▶ **Task goal**: Every entry must reappear in your answer exactly as written, though its pictures must not.

(Stored data entries)
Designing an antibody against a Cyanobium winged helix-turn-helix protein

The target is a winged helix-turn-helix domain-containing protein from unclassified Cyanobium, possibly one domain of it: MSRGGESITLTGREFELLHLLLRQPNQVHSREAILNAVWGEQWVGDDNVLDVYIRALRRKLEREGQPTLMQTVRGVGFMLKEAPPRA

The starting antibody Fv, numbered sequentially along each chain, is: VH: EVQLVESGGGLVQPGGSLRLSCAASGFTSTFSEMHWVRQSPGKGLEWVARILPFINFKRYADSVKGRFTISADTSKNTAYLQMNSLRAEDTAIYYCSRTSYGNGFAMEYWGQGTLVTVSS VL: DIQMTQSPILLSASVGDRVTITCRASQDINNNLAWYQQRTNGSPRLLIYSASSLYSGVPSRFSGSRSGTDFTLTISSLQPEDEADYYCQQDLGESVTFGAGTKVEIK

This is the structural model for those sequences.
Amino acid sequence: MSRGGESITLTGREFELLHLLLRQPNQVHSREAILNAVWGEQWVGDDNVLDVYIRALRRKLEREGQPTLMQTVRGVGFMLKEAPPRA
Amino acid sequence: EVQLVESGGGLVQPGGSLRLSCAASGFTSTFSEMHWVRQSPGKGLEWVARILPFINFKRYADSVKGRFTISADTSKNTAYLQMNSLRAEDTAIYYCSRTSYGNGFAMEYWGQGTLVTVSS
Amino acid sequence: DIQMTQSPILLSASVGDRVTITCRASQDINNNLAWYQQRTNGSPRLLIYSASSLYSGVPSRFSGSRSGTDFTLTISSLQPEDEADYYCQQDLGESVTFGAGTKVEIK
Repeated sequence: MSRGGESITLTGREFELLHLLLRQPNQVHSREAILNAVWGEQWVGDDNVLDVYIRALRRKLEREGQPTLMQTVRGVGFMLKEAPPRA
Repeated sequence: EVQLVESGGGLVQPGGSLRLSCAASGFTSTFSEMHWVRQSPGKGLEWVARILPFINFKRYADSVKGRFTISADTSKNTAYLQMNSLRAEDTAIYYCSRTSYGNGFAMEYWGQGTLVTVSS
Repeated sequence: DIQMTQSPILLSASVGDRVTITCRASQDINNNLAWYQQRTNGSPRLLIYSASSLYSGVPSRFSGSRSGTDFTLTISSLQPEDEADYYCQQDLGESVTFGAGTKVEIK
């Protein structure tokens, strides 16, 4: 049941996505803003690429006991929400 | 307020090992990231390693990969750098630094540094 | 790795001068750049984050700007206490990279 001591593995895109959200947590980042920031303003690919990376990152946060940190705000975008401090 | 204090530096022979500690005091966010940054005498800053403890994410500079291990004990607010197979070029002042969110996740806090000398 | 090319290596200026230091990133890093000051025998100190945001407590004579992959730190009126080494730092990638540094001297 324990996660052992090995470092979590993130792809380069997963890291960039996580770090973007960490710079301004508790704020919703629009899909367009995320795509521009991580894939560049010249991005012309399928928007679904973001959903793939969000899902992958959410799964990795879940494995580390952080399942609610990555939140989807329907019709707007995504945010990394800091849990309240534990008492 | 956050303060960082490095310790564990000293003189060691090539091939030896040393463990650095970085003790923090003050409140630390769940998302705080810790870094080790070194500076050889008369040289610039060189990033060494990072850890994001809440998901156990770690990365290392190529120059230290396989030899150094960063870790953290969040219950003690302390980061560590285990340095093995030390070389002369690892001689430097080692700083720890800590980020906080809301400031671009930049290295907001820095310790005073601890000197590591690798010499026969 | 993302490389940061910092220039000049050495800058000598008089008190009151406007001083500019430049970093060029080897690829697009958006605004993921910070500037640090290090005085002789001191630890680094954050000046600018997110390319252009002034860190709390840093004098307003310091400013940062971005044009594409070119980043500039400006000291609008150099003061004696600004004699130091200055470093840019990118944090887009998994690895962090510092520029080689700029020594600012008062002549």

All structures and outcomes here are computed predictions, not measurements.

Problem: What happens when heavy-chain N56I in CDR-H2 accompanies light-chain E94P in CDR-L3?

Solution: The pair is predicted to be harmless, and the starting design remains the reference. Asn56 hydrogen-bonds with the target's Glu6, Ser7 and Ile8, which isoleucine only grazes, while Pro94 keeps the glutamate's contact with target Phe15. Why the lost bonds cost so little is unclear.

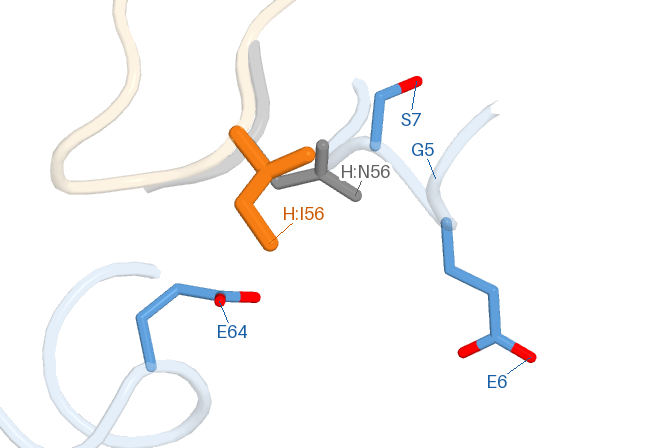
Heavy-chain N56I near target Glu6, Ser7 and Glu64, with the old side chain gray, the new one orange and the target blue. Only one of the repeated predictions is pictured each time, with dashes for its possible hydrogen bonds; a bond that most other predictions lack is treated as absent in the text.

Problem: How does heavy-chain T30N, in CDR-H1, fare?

▶ **Solved problem**:
Designing an antibody against a Cyanobium winged helix-turn-helix protein

The target is a winged helix-turn-helix domain-containing protein from unclassified Cyanobium, possibly one domain of it: MSRGGESITLTGREFELLHLLLRQPNQVHSREAILNAVWGEQWVGDDNVLDVYIRALRRKLEREGQPTLMQTVRGVGFMLKEAPPRA

The starting antibody Fv, numbered sequentially along each chain, is: VH: EVQLVESGGGLVQPGGSLRLSCAASGFTSTFSEMHWVRQSPGKGLEWVARILPFINFKRYADSVKGRFTISADTSKNTAYLQMNSLRAEDTAIYYCSRTSYGNGFAMEYWGQGTLVTVSS VL: DIQMTQSPILLSASVGDRVTITCRASQDINNNLAWYQQRTNGSPRLLIYSASSLYSGVPSRFSGSRSGTDFTLTISSLQPEDEADYYCQQDLGESVTFGAGTKVEIK

This is the structural model for those sequences.
Amino acid sequence: MSRGGESITLTGREFELLHLLLRQPNQVHSREAILNAVWGEQWVGDDNVLDVYIRALRRKLEREGQPTLMQTVRGVGFMLKEAPPRA
Amino acid sequence: EVQLVESGGGLVQPGGSLRLSCAASGFTSTFSEMHWVRQSPGKGLEWVARILPFINFKRYADSVKGRFTISADTSKNTAYLQMNSLRAEDTAIYYCSRTSYGNGFAMEYWGQGTLVTVSS
Amino acid sequence: DIQMTQSPILLSASVGDRVTITCRASQDINNNLAWYQQRTNGSPRLLIYSASSLYSGVPSRFSGSRSGTDFTLTISSLQPEDEADYYCQQDLGESVTFGAGTKVEIK
Repeated sequence: MSRGGESITLTGREFELLHLLLRQPNQVHSREAILNAVWGEQWVGDDNVLDVYIRALRRKLEREGQPTLMQTVRGVGFMLKEAPPRA
Repeated sequence: EVQLVESGGGLVQPGGSLRLSCAASGFTSTFSEMHWVRQSPGKGLEWVARILPFINFKRYADSVKGRFTISADTSKNTAYLQMNSLRAEDTAIYYCSRTSYGNGFAMEYWGQGTLVTVSS
Repeated sequence: DIQMTQSPILLSASVGDRVTITCRASQDINNNLAWYQQRTNGSPRLLIYSASSLYSGVPSRFSGSRSGTDFTLTISSLQPEDEADYYCQQDLGESVTFGAGTKVEIK
């Protein structure tokens, strides 16, 4: 049941996505803003690429006991929400 | 307020090992990231390693990969750098630094540094 | 790795001068750049984050700007206490990279 001591593995895109959200947590980042920031303003690919990376990152946060940190705000975008401090 | 204090530096022979500690005091966010940054005498800053403890994410500079291990004990607010197979070029002042969110996740806090000398 | 090319290596200026230091990133890093000051025998100190945001407590004579992959730190009126080494730092990638540094001297 324990996660052992090995470092979590993130792809380069997963890291960039996580770090973007960490710079301004508790704020919703629009899909367009995320795509521009991580894939560049010249991005012309399928928007679904973001959903793939969000899902992958959410799964990795879940494995580390952080399942609610990555939140989807329907019709707007995504945010990394800091849990309240534990008492 | 956050303060960082490095310790564990000293003189060691090539091939030896040393463990650095970085003790923090003050409140630390769940998302705080810790870094080790070194500076050889008369040289610039060189990033060494990072850890994001809440998901156990770690990365290392190529120059230290396989030899150094960063870790953290969040219950003690302390980061560590285990340095093995030390070389002369690892001689430097080692700083720890800590980020906080809301400031671009930049290295907001820095310790005073601890000197590591690798010499026969 | 993302490389940061910092220039000049050495800058000598008089008190009151406007001083500019430049970093060029080897690829697009958006605004993921910070500037640090290090005085002789001191630890680094954050000046600018997110390319252009002034860190709390840093004098307003310091400013940062971005044009594409070119980043500039400006000291609008150099003061004696600004004699130091200055470093840019990118944090887009998994690895962090510092520029080689700029020594600012008062002549």

All structures and outcomes here are computed predictions, not measurements.

Problem: What happens when heavy-chain N56I in CDR-H2 accompanies light-chain E94P in CDR-L3?

Solution: The pair is predicted to be harmless, and the starting design remains the reference. Asn56 hydrogen-bonds with the target's Glu6, Ser7 and Ile8, which isoleucine only grazes, while Pro94 keeps the glutamate's contact with target Phe15. Why the lost bonds cost so little is unclear.

Heavy-chain N56I near target Glu6, Ser7 and Glu64, with the old side chain gray, the new one orange and the target blue. Only one of the repeated predictions is pictured each time, with dashes for its possible hydrogen bonds; a bond that most other predictions lack is treated as absent in the text.

Problem: How does heavy-chain T30N, in CDR-H1, fare?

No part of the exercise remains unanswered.